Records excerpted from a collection

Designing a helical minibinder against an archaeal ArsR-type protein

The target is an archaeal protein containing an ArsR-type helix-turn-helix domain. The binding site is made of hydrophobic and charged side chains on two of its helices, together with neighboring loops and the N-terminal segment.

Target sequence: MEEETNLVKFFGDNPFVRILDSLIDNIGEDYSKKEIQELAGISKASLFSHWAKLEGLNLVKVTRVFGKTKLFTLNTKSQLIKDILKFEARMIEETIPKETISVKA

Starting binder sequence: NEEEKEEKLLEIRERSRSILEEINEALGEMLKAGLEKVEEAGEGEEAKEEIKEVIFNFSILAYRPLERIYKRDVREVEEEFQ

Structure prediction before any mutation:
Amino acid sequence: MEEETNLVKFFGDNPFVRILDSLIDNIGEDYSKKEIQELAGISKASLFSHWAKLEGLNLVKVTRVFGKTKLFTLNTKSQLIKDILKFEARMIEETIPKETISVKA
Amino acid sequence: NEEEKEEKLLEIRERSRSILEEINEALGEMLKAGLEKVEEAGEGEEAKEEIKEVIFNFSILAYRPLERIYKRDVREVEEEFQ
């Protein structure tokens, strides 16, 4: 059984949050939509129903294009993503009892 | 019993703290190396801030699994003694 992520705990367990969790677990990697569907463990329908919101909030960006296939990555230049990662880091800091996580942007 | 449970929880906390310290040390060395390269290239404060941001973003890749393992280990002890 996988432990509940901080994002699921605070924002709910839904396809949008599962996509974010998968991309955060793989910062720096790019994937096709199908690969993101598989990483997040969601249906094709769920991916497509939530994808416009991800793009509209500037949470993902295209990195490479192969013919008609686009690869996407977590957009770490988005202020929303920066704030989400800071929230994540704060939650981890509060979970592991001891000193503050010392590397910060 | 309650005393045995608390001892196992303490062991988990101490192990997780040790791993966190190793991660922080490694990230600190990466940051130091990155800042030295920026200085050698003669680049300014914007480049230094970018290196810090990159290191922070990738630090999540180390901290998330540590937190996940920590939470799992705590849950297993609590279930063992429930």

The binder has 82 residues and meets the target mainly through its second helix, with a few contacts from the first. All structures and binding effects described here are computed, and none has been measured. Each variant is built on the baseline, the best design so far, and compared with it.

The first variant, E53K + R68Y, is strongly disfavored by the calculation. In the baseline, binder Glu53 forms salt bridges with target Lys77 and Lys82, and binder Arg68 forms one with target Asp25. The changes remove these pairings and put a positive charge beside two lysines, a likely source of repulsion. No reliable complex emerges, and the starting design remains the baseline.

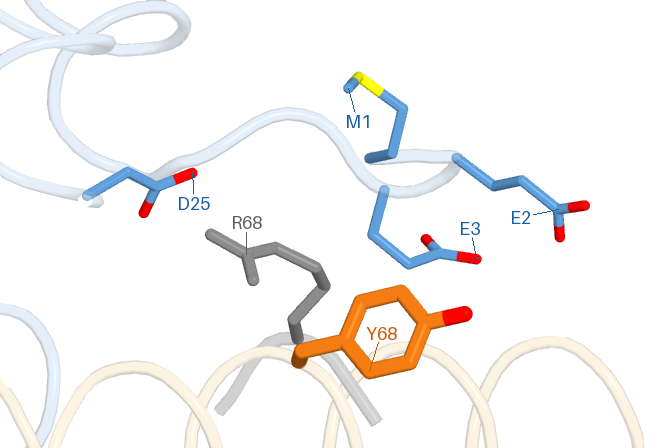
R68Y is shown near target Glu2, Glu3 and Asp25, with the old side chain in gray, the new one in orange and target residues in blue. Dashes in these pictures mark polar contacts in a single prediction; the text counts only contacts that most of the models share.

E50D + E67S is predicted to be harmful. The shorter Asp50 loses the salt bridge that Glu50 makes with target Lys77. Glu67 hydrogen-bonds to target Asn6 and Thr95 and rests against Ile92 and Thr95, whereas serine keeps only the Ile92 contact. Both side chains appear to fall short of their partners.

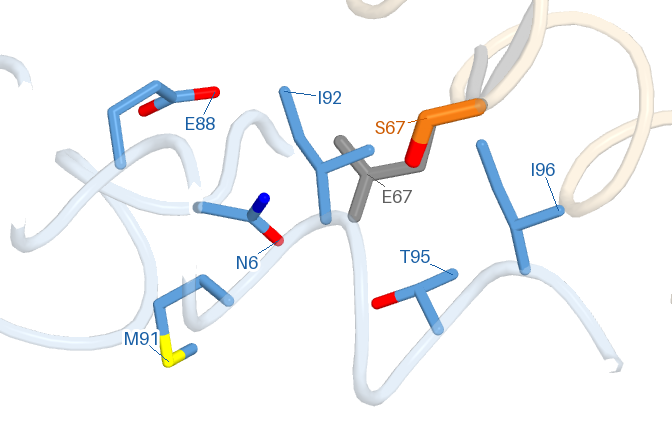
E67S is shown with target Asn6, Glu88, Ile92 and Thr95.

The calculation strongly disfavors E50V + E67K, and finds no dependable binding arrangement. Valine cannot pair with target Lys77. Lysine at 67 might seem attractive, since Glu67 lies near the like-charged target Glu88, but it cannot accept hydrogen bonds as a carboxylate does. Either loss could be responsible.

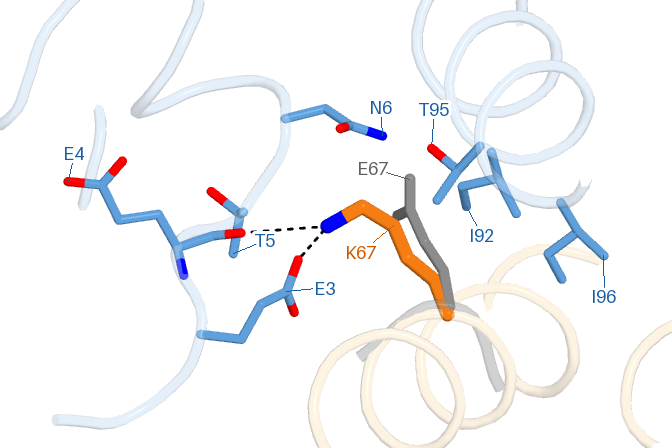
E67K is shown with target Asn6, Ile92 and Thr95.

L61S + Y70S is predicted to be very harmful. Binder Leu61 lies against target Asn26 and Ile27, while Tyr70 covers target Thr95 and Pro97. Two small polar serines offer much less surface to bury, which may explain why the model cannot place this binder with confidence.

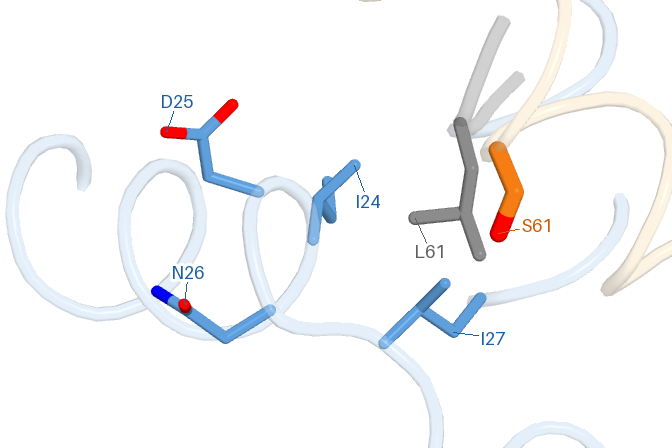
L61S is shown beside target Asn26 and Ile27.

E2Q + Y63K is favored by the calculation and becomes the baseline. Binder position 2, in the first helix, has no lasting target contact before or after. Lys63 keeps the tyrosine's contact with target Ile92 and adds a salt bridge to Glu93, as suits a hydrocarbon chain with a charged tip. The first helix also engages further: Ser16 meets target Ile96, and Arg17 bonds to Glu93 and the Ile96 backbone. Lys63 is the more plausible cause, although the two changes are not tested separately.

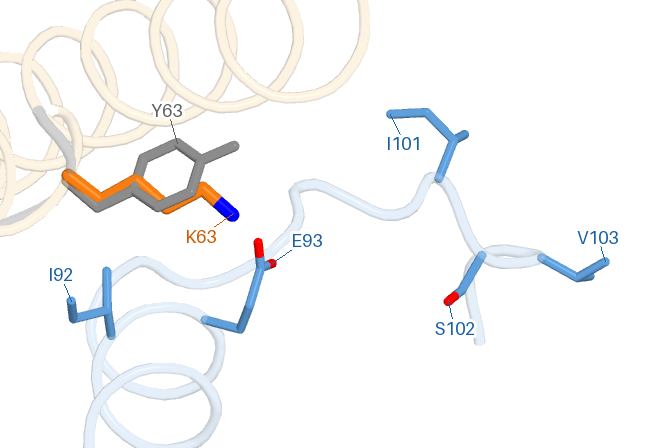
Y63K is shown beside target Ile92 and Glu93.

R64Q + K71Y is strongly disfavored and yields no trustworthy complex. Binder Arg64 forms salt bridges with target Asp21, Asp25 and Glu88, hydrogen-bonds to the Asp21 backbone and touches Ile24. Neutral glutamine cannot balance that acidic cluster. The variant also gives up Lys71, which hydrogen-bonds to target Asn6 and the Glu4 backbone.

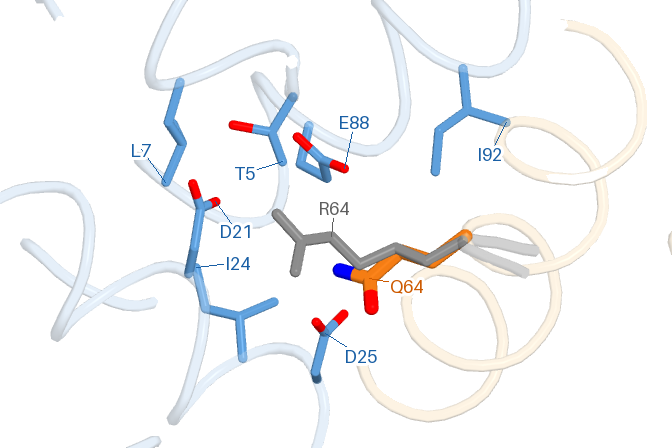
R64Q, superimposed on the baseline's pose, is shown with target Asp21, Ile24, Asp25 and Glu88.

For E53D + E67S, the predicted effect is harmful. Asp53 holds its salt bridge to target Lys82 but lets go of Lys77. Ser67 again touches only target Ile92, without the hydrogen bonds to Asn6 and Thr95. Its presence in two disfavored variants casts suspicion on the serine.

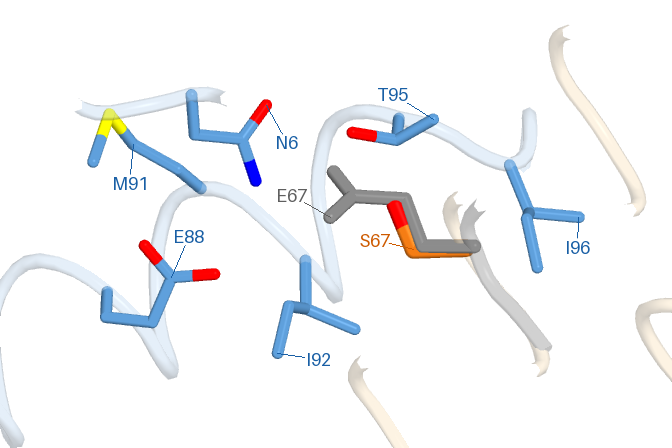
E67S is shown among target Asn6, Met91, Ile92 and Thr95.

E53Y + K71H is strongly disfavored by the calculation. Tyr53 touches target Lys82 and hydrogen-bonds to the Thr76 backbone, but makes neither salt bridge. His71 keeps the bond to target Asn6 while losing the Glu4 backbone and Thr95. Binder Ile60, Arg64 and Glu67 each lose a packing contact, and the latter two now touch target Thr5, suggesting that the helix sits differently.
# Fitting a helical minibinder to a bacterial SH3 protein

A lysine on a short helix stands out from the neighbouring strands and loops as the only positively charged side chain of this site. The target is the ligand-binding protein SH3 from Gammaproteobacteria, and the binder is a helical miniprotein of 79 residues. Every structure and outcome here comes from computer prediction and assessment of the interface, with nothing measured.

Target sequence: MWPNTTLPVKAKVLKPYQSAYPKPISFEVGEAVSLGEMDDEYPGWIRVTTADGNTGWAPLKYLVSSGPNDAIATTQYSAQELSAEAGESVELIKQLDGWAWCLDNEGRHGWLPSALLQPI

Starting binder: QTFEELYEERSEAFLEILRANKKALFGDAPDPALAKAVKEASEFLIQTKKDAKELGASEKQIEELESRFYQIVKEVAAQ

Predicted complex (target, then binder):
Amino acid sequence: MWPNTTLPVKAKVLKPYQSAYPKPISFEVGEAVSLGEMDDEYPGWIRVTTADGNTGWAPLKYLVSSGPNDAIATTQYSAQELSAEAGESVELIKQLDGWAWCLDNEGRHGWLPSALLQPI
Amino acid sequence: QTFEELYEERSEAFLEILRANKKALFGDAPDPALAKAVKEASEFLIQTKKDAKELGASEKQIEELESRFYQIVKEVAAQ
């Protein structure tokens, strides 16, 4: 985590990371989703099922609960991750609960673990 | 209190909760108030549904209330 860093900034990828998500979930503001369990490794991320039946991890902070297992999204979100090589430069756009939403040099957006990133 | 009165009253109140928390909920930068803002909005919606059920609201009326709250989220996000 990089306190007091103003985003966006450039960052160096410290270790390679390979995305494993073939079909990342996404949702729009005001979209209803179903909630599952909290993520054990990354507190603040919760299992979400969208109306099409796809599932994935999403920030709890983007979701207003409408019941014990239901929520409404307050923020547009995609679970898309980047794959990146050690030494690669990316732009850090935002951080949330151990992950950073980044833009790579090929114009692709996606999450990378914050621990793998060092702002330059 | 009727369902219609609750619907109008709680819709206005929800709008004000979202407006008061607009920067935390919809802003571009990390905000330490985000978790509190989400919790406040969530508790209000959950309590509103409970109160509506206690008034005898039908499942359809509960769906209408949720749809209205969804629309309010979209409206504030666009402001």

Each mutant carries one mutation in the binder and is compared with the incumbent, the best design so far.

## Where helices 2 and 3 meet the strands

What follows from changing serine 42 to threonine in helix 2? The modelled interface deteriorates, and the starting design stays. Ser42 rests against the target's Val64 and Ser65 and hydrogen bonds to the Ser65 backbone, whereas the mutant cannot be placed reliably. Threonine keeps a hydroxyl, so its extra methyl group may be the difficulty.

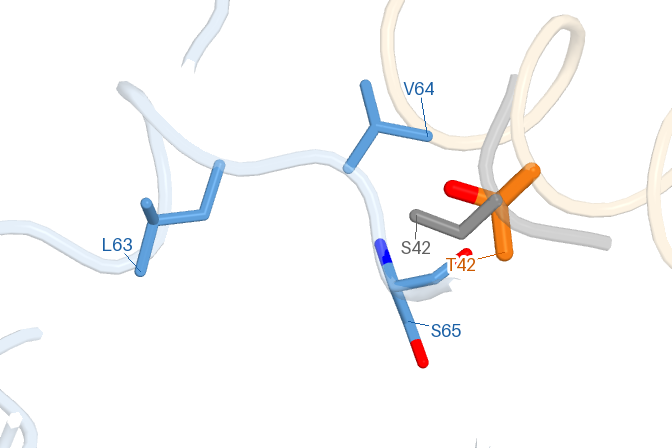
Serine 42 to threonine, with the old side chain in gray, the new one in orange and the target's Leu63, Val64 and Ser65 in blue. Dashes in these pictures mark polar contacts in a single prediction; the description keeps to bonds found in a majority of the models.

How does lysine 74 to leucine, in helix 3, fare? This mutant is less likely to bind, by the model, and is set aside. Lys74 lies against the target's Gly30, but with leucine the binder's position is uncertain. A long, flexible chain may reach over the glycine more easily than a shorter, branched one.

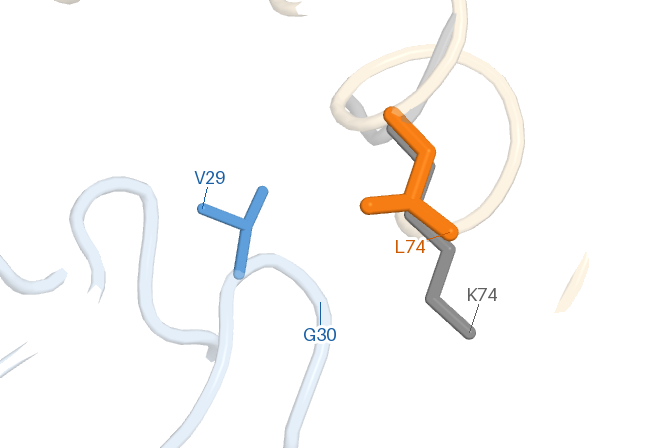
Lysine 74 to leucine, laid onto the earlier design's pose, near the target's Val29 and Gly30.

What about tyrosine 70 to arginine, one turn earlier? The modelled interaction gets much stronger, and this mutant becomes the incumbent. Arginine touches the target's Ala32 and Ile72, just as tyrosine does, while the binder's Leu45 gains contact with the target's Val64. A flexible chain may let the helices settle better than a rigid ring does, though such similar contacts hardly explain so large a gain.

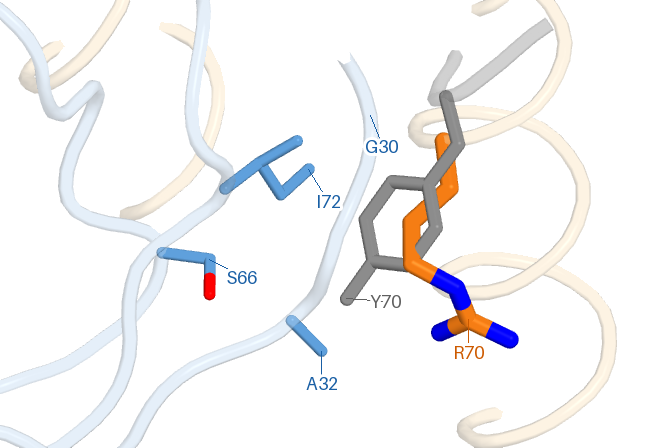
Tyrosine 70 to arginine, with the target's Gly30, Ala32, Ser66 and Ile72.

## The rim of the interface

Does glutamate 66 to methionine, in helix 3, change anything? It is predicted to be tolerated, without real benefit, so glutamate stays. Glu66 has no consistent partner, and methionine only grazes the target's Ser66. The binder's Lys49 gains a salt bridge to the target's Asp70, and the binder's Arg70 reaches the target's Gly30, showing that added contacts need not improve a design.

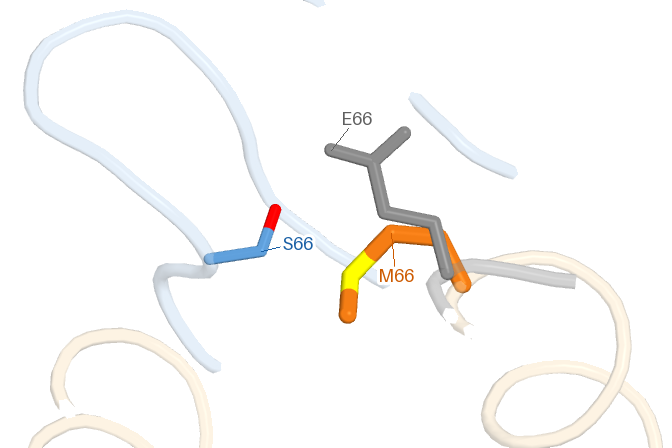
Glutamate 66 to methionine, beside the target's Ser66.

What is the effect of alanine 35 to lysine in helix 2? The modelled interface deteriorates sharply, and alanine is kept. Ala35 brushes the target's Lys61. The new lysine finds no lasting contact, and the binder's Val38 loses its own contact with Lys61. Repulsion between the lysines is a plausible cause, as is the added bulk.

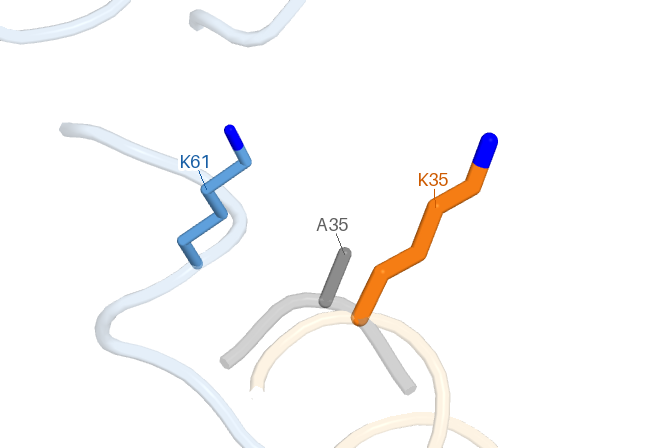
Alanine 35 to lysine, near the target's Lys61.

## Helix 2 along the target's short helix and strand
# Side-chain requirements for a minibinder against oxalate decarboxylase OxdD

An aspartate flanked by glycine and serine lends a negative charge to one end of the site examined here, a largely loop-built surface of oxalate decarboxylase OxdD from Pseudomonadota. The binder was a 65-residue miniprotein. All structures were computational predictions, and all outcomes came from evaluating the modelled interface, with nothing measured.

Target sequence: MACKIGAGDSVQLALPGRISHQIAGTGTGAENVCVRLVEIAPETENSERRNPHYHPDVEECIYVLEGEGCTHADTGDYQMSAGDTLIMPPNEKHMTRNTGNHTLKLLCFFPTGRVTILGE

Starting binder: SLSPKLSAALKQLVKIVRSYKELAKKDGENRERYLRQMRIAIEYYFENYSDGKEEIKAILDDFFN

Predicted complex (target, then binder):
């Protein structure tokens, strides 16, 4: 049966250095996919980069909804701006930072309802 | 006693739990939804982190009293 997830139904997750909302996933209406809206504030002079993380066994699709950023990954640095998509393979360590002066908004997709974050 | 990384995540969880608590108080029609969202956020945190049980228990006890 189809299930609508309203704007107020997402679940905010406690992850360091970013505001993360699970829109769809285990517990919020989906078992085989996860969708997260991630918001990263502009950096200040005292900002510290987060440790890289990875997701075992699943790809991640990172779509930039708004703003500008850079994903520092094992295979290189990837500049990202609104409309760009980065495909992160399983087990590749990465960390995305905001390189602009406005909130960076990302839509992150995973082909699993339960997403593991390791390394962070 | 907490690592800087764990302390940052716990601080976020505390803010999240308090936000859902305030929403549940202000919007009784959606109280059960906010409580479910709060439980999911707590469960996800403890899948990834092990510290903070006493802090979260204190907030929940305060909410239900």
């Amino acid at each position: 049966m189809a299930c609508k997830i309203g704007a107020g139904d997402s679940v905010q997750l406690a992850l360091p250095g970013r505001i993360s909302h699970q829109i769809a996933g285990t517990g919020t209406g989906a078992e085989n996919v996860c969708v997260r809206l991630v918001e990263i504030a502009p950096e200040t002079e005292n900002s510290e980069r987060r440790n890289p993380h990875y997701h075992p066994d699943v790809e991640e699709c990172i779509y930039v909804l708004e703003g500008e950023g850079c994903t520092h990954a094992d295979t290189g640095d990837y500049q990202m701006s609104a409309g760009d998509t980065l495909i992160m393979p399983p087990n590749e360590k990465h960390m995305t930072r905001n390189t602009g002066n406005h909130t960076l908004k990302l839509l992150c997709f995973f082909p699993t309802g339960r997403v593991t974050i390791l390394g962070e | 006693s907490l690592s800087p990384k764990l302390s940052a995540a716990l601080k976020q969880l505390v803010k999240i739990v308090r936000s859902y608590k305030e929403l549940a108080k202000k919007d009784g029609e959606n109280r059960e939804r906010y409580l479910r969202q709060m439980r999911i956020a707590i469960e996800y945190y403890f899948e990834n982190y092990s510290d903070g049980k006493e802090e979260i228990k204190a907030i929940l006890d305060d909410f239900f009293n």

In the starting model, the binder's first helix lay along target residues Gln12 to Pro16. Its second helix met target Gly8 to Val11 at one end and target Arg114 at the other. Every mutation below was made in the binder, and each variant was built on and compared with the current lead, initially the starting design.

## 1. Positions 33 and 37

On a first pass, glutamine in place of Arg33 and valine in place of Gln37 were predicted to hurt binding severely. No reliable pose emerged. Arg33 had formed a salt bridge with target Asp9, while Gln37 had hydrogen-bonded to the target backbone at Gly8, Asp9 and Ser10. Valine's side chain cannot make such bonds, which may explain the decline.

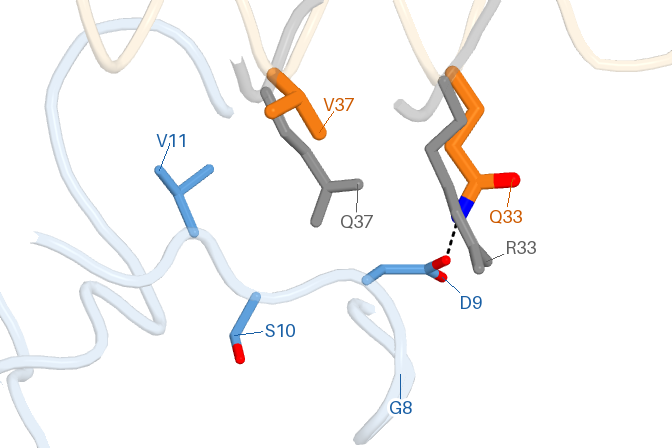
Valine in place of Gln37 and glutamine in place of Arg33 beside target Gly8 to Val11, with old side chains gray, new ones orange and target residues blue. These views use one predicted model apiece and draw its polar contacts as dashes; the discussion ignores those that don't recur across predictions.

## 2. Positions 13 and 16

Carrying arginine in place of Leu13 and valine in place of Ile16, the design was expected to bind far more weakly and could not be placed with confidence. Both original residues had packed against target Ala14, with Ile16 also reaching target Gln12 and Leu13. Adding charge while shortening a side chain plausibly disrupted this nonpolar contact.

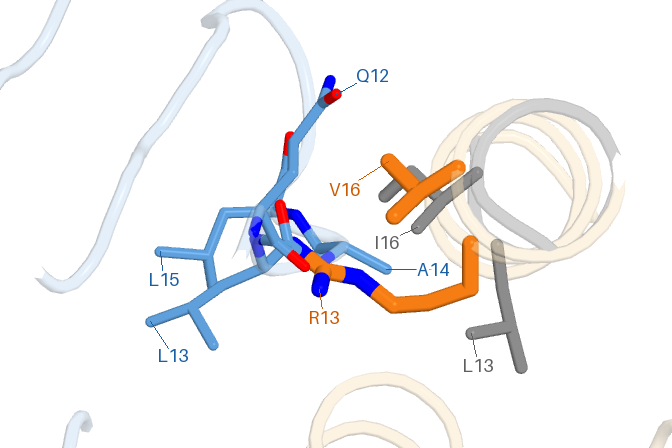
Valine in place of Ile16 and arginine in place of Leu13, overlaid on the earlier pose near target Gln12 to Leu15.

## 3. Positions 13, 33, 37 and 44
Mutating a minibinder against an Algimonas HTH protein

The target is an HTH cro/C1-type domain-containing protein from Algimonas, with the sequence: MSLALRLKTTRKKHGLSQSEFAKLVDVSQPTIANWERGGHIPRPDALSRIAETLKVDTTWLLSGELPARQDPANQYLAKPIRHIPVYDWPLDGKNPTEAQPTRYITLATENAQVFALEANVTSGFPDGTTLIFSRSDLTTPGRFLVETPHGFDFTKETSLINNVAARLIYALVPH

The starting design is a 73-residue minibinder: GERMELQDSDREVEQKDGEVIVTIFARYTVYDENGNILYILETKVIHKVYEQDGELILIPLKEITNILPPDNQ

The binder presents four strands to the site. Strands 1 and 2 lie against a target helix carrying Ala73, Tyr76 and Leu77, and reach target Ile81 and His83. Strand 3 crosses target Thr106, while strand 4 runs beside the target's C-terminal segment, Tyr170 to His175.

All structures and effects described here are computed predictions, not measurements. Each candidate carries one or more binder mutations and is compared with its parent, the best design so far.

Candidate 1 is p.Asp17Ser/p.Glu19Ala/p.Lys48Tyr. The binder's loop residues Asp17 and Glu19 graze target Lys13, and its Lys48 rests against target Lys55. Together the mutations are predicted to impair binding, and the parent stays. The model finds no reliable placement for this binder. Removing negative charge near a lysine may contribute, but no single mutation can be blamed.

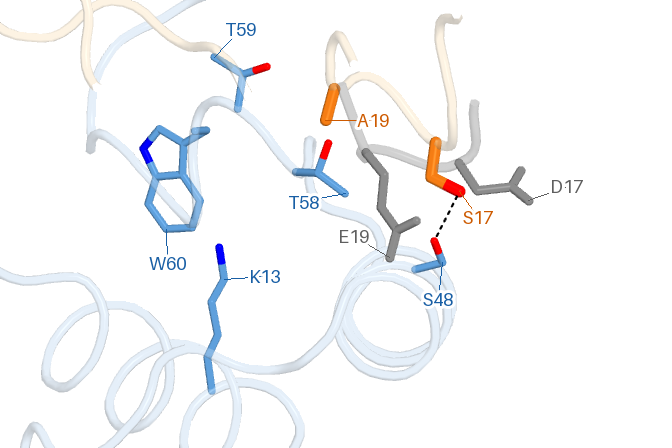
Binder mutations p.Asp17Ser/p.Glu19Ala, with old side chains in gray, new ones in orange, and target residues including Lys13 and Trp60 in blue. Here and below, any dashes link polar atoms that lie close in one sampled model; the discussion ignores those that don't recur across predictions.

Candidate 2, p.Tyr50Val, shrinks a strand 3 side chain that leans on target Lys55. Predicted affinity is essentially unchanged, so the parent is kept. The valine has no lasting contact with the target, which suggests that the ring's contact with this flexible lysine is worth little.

§ **Task goal**
How many lines in the records hold the string "carries"? Reply with the number only.

§ **Answer to this exercise**
2